Daily routines are important for both writers and illustrators. Could you describe your typical work day, and tell us the one little thing you absolutely cannot begin your day without (besides caffeine)?
I have an unstructured way of working. I kind of roll with the day’s demands. The one thing that’s pretty consistent about my routine is that I often work till 2 or 3 in the morning (or 4 and 5 as a deadline nears). The world is quiet, there are no email or phone calls coming in. It would be more convenient to be a morning person but I seem to be bio-rhythmically set up as a night owl.
My year divides into two sections: the thinking up new ideas part (writing texts and making book dummies) and then the other part when I have a book illustrations due and I kick into full-time illustration mode.
It’s hard to have a well-rounded life when pushing to get a book done. To finish my first few books I was a total hermit—I barely left my studio for months. Now I’m getting better at keeping my whole life going even when I’m on a deadline. I’m less terrified now, and have more confidence in my process.
Your books are so amazingly different - do you ever talk yourself out a of good idea because it skews the mainstream industry?

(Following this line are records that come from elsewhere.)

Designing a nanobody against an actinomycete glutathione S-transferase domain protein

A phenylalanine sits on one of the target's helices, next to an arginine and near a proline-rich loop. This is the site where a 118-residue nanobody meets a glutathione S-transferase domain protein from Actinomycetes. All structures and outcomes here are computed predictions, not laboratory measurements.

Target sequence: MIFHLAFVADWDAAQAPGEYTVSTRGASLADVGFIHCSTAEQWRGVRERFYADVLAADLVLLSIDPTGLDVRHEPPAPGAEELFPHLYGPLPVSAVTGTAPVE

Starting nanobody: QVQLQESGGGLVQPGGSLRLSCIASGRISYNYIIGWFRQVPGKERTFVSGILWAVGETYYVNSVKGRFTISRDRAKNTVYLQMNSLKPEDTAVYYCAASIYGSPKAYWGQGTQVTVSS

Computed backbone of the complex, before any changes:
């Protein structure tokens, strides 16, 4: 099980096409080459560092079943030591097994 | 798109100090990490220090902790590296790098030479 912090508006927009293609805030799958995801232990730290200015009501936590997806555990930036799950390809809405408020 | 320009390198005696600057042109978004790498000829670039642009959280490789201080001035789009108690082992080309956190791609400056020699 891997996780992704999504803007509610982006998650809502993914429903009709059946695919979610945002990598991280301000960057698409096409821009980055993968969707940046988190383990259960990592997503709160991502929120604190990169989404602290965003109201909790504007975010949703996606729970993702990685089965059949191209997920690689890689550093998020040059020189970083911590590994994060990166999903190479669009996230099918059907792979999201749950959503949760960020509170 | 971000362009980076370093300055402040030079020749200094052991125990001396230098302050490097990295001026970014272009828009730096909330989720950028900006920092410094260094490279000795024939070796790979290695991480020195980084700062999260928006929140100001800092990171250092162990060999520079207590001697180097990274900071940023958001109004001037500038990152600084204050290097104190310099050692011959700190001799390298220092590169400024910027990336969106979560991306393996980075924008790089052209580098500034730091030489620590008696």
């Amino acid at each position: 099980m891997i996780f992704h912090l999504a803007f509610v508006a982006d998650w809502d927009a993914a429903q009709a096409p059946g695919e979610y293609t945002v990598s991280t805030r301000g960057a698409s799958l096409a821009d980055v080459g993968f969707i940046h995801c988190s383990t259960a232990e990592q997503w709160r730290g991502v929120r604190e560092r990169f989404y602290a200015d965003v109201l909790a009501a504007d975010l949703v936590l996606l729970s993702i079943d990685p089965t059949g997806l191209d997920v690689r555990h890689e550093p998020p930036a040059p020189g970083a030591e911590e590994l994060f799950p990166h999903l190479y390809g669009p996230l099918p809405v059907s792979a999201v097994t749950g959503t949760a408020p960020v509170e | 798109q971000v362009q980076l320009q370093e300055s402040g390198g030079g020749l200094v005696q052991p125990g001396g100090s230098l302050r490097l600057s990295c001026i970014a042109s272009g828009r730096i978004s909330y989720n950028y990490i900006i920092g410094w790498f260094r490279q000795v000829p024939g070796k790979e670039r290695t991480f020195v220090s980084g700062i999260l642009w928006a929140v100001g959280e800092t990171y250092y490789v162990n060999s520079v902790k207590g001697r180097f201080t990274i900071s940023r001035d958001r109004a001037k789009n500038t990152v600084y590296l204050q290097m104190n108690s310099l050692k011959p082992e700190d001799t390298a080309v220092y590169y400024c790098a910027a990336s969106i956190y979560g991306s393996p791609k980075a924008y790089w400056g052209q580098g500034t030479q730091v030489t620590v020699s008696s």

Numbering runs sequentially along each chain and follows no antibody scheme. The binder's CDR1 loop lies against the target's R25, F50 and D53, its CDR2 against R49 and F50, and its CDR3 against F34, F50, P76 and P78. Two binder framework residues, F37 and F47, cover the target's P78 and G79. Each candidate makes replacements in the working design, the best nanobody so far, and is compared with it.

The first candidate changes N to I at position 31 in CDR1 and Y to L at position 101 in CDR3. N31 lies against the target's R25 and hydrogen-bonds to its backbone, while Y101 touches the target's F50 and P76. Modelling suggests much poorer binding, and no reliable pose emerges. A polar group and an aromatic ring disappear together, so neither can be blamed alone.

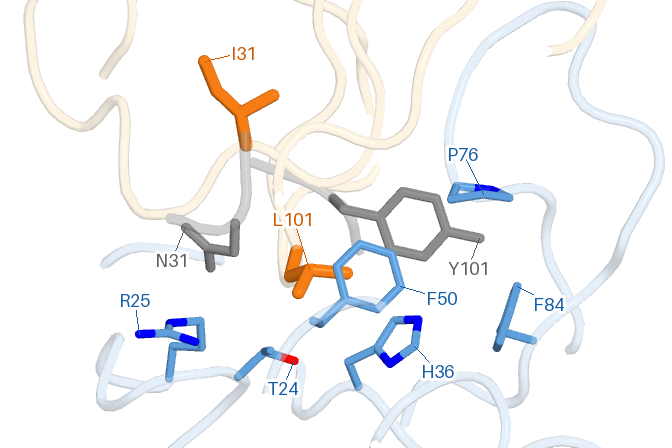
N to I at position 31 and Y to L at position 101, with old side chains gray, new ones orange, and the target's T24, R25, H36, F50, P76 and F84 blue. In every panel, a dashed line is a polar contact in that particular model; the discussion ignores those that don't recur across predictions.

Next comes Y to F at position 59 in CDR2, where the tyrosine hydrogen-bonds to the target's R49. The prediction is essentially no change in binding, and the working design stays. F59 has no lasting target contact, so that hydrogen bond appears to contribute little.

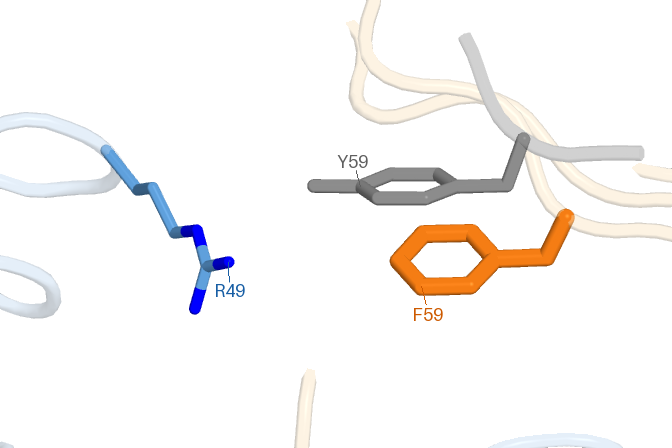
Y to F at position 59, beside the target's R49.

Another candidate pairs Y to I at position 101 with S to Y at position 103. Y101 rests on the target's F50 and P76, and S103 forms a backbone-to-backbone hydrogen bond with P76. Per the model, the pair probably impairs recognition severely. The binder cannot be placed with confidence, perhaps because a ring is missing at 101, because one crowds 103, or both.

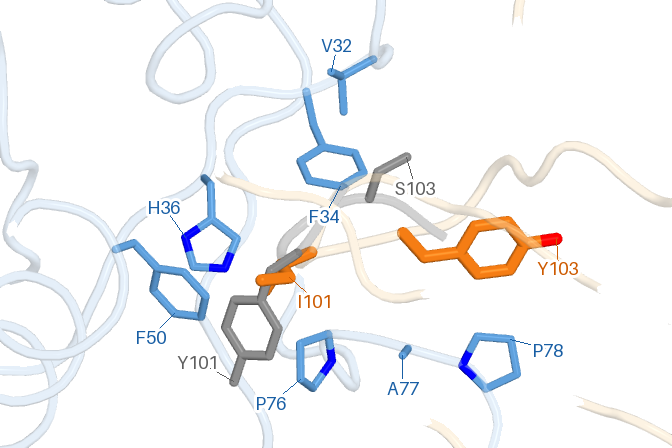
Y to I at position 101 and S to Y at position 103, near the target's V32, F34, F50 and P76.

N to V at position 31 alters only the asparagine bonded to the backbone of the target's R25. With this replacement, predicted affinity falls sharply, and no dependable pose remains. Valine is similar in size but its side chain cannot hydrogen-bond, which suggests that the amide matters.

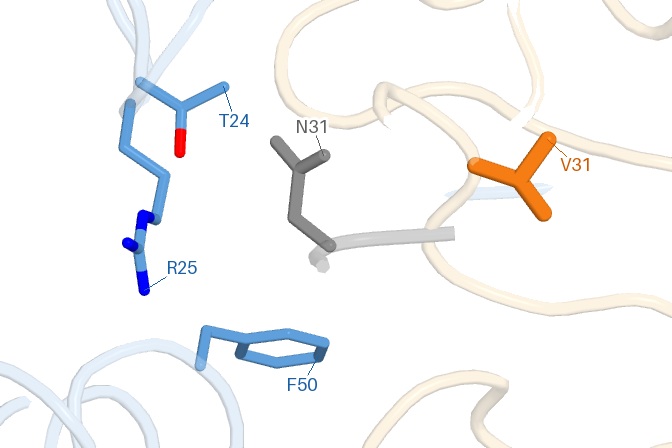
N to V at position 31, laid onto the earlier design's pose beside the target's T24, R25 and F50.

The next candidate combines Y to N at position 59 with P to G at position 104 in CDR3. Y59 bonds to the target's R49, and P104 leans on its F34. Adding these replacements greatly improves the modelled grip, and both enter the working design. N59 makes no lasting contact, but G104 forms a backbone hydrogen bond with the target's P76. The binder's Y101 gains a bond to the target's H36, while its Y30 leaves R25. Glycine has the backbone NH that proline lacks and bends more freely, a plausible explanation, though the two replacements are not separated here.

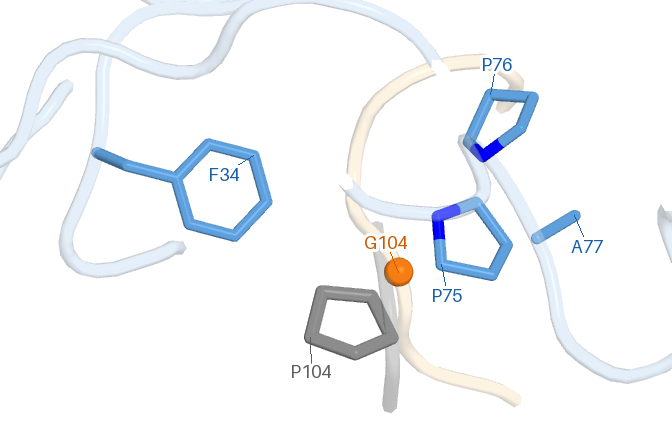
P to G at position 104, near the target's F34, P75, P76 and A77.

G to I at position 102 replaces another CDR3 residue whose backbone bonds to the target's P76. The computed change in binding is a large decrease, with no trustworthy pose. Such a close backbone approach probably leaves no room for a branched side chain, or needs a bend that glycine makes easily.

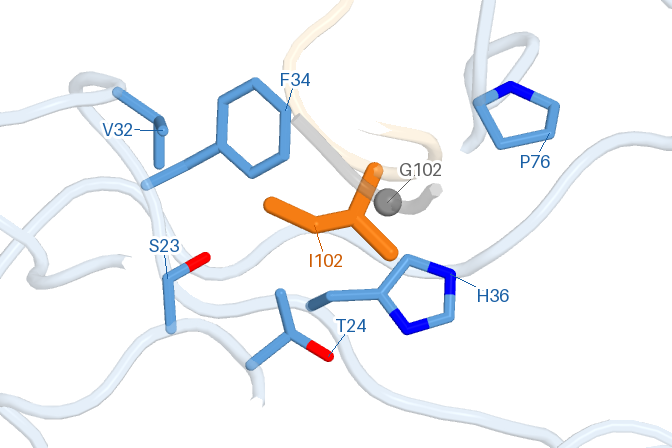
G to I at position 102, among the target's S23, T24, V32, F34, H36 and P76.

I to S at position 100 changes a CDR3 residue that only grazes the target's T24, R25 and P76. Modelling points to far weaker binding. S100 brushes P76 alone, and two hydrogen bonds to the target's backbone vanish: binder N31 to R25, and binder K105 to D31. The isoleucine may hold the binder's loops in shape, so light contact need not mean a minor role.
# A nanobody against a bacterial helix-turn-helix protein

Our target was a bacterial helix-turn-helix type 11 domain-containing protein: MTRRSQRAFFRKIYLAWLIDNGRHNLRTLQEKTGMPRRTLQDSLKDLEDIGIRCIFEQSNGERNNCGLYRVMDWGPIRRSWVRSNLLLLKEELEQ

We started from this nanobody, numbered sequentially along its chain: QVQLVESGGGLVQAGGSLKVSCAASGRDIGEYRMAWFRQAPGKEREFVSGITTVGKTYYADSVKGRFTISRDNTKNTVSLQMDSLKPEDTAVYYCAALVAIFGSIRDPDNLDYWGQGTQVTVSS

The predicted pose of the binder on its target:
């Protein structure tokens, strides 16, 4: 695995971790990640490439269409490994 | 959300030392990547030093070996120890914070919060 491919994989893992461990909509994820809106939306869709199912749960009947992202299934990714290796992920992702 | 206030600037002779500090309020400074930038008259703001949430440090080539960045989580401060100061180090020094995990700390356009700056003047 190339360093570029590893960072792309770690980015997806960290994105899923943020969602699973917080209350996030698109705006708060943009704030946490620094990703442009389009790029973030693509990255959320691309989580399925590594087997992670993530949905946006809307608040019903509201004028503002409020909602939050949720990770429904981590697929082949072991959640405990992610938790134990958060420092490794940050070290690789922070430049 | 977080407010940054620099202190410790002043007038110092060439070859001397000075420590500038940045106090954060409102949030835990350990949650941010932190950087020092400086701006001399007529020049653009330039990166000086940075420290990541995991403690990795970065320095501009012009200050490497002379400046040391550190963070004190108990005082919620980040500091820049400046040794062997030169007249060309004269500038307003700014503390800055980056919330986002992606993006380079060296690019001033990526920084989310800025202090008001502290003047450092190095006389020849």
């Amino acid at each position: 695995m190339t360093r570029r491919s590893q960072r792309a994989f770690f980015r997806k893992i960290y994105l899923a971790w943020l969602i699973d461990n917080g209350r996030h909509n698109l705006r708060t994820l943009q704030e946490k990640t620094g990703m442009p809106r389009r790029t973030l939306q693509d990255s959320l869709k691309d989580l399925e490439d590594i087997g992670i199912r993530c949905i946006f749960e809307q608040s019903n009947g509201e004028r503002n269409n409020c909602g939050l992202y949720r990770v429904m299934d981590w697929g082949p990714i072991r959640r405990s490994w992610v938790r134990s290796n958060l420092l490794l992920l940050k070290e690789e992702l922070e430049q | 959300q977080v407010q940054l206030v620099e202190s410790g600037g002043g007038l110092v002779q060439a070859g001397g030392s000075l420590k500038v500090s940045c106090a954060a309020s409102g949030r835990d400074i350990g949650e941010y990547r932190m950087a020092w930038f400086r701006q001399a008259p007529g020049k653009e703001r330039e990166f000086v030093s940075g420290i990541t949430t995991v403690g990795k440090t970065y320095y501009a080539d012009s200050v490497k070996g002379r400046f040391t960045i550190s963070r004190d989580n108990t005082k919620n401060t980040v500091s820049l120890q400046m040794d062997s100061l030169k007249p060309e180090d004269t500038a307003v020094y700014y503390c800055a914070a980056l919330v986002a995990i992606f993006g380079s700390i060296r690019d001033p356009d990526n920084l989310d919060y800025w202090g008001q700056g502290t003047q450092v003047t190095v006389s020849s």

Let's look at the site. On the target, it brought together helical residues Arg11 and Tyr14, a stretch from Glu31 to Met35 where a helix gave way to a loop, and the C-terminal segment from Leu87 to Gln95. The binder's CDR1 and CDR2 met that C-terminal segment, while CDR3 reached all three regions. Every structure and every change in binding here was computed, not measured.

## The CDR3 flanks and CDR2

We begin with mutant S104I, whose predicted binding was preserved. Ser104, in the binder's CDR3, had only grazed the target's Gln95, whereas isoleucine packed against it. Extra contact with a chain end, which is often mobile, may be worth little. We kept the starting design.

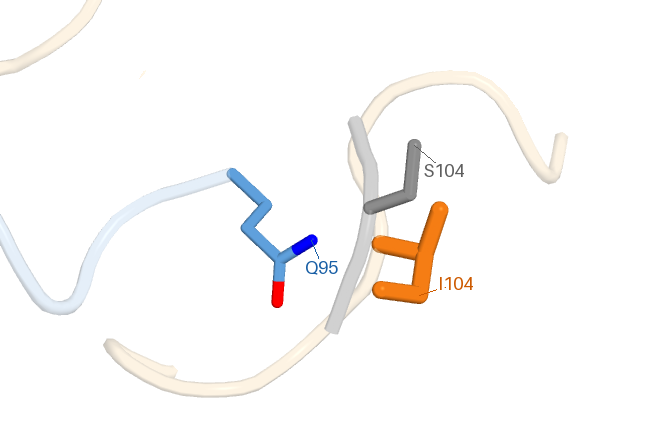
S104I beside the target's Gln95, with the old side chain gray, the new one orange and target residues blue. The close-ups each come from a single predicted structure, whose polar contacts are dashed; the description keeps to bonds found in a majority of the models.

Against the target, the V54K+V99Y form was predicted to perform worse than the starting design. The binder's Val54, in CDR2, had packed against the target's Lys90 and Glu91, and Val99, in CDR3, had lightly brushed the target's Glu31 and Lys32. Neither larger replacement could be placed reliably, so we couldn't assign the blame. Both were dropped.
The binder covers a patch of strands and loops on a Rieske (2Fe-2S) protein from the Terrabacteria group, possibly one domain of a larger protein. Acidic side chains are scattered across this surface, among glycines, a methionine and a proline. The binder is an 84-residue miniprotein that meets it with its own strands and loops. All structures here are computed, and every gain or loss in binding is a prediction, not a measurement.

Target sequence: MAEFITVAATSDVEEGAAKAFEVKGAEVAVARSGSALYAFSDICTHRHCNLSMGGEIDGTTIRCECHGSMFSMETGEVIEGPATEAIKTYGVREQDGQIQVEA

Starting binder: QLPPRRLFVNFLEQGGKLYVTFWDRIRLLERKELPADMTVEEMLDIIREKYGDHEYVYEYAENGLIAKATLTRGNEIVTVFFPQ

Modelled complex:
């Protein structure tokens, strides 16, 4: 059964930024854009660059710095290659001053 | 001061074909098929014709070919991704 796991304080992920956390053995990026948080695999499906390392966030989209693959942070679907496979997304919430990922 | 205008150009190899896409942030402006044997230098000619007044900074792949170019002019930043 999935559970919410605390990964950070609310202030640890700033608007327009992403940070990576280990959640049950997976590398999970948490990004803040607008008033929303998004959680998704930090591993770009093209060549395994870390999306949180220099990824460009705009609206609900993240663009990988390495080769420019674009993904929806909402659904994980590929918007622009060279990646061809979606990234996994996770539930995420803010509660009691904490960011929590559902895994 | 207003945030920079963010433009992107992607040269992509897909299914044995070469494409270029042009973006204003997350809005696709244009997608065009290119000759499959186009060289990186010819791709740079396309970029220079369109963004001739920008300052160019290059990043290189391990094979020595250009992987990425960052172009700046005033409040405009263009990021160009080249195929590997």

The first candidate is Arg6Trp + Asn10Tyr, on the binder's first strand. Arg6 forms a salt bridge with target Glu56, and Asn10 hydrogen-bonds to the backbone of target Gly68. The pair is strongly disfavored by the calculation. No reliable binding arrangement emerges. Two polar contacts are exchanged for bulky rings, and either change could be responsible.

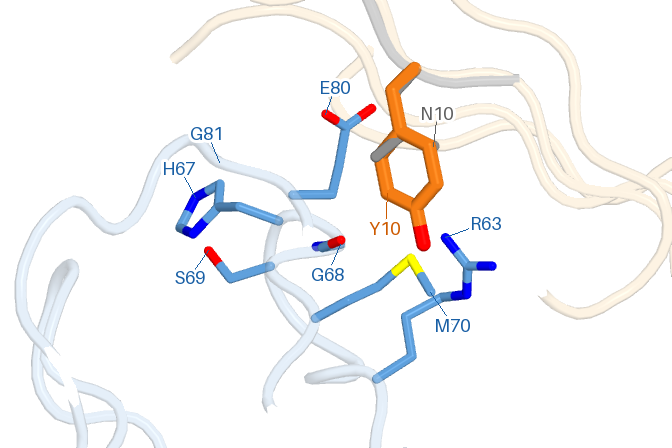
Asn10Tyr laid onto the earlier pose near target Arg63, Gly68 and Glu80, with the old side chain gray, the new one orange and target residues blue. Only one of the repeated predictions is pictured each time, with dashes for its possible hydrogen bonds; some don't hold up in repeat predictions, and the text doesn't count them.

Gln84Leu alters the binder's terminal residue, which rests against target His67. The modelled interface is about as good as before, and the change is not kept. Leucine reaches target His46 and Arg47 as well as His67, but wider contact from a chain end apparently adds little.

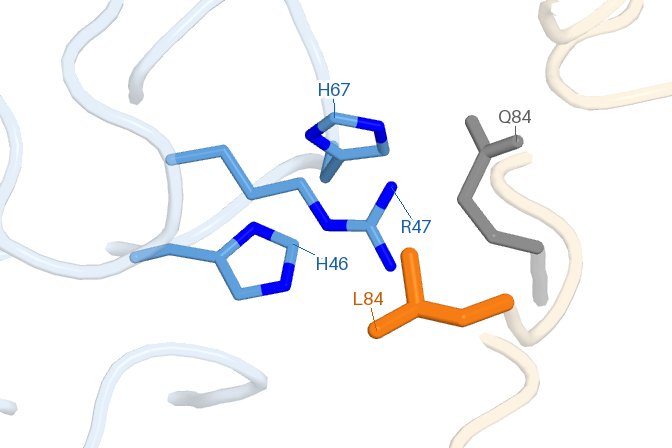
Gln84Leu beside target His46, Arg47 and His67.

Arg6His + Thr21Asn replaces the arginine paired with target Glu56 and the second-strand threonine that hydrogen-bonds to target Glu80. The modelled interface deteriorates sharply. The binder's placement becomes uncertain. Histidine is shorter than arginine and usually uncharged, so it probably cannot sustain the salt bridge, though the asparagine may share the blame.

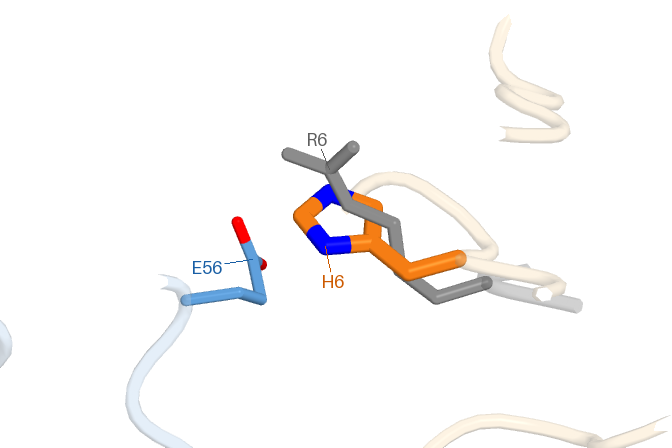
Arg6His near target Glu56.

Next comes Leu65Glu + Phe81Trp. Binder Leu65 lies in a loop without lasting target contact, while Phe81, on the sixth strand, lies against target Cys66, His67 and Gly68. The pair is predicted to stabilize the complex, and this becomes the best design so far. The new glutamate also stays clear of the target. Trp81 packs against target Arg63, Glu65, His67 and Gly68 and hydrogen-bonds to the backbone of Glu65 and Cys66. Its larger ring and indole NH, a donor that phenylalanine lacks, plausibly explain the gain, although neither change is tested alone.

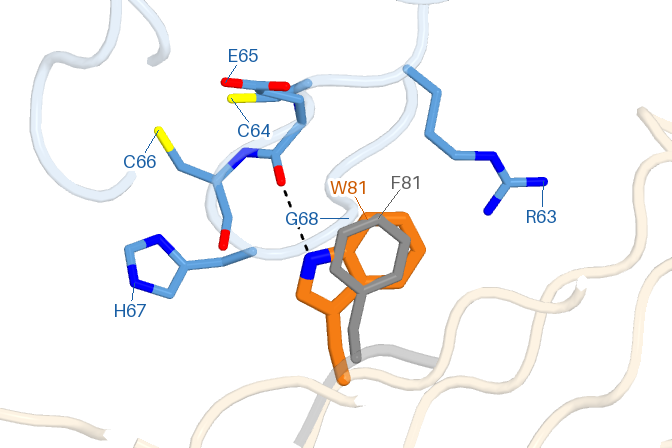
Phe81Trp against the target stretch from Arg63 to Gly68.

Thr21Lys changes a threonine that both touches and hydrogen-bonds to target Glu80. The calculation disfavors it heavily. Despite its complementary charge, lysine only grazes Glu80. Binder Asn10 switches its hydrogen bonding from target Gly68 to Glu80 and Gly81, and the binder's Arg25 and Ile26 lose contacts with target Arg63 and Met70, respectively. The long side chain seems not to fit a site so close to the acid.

Since I make a living writing and illustrating books, whether a book is viable in the marketplace is certainly a consideration. I don’t write to the market, but I do decide which of my many ideas to pursue based on some sense (experience and intuition both) of what my editor might be interested in from me.
I have lots of ideas. I’m not overly precious about them. I spent years in advertising. There, your brilliant ideas can be tossed out because the strategy changed—then it’s go back and try to be brilliant again. This was good training. I got used to not-taking-personally an ever shifting set of demands.
I run new ideas by my writing group. Some ideas die there. Or at least go into hibernation.
It takes a lot of commitment to bring a book to fruition so it’s necessary to have at least a glimmer of hope that other people will respond to it. Nevertheless, there are points when I get obsessed with an idea and work on it, knowing it probably won’t go anywhere. Sometimes I just have to get an idea out of my system.
I have folders full of ideas that I hope will make it out there someday. (But if they don’t, there are always new ideas coming down the pike.)
In the end, no one really knows what will sell and what won’t, so you can’t edit yourself too much. I waited a long time to make picture books, and I’m doing it for the love of it.
I work on ideas that fire me up.
Antoinette Portis made her picture-book debut with the best-selling Not A Box, an American Library Association Seuss Geisel Honor book, and one of the New York Times Ten Best Illustrated Books of the Year. She was a recipient of a 2010 Sendak Fellowship. Antoinette graduated from UCLA with an art degree, then worked in advertising and graphic design. She was a creative director, then a VP, at Disney before she bolted to do what she had always wanted: be alone in a room making picture books. She lives in Los Angeles. Froodle, her newest book, comes out in spring 2014.